Sunday, July 17, 2011
Part 2 of Boston Globe Series on Reading: "How We Read Now"
"How We Read Now". (The Boston Globe, 7/17/2011)
Excerpt: We’ve been sailing toward this country for some time, but in 2011, we arrived. Last year, the publishers surveyed by the Association of American Publishers saw 8.3 percent of domestic net sales from e-books. Three months into this year, Simon and Schuster’s e-book sales had climbed to 17 percent of revenue; at Hachette, parent company of Little, Brown, the figure was 22 percent. From November to May, according to a Pew Internet Project study, the percentage of American adults with a dedicated e-reader (like a Nook or Kindle) leaped from 6 percent to 12 percent. Another 8 percent now have tablets. To add a little context, fewer than half of Americans even buy a book in a typical year. So for 12 percent of all Americans to have an e-reader is not trivial.

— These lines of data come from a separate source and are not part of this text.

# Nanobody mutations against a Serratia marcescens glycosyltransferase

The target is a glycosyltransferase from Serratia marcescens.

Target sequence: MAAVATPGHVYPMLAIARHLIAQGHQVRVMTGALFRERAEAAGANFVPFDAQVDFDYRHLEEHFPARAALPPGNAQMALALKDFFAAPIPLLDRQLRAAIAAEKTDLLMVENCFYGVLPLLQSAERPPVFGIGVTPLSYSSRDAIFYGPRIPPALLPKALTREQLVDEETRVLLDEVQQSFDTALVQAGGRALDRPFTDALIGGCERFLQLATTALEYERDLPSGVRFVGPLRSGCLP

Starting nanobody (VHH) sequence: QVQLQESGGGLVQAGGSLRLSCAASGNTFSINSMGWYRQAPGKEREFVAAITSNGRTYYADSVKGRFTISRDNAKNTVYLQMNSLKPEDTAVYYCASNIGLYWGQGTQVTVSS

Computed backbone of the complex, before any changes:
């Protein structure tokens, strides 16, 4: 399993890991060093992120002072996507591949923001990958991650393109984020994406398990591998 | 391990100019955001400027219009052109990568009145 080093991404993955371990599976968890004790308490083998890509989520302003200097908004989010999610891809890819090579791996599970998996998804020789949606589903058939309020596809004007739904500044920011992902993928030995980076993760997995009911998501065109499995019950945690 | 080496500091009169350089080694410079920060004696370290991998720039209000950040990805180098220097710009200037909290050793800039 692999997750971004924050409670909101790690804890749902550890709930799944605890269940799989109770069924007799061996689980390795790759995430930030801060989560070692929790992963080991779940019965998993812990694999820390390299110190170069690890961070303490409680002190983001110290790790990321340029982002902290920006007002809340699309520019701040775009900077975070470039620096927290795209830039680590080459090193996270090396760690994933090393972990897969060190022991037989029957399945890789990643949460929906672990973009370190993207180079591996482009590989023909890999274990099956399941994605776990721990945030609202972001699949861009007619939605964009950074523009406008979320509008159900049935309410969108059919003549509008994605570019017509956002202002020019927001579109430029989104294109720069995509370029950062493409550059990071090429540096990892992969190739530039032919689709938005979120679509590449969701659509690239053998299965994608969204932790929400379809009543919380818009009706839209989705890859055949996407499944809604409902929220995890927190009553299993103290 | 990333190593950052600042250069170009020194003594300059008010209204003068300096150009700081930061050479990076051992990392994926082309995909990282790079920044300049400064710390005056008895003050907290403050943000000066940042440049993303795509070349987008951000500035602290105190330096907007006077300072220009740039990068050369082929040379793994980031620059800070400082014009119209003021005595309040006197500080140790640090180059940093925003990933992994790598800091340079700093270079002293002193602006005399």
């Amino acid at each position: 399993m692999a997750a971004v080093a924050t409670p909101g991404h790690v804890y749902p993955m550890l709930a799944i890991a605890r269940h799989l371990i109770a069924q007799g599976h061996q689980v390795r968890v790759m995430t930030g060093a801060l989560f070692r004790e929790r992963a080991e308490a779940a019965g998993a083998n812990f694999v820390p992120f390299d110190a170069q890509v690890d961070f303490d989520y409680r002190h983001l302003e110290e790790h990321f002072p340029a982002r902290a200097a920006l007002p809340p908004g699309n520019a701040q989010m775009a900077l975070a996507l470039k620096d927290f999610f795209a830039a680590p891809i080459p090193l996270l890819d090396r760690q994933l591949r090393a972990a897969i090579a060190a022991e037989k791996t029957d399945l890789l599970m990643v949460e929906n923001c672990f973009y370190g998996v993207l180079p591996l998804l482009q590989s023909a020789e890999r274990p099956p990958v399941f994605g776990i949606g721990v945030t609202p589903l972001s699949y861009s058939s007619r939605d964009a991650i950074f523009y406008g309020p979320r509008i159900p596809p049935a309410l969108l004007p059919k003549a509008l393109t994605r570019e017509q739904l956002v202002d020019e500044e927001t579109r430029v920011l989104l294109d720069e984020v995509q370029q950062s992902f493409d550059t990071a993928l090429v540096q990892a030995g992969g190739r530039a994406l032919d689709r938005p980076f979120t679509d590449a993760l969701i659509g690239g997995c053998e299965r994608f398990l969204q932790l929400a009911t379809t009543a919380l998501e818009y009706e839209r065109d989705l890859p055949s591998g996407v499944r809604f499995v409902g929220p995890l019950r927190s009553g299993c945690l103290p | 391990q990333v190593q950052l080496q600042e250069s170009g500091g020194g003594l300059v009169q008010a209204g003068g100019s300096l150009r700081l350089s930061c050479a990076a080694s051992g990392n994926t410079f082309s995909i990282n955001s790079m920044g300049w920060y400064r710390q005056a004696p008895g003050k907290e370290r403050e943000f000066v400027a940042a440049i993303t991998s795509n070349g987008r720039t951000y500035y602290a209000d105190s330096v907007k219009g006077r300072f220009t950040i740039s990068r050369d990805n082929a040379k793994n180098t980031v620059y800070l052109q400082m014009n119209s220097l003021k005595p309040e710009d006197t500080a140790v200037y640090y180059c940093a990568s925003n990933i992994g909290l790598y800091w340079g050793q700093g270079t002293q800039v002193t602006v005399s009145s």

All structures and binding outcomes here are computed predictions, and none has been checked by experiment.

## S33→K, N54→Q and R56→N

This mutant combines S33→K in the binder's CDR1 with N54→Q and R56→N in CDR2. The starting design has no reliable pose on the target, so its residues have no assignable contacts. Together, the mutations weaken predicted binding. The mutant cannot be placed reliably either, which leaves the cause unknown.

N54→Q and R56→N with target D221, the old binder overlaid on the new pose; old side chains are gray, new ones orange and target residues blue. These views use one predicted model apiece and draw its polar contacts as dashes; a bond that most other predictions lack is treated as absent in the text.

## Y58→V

Meanwhile, print sales are down about 25 percent. Physical bookstores, including the Borders chain, which is in bankruptcy reorganization, are on the rocks, rapidly adding stationery sections and ticketed author events to make up for plummeting book sales. And Amazon, which offers books in every possible format but is heavily promoting its proprietary Kindle device, announced in January that it is now selling more copies digitally than in paperback.
Faced with this sea change, the publishers, bookstore owners, and cultural critics who have built lives and livelihoods around printed books are very publicly scrambling to adapt. With less fanfare, regular readers are too.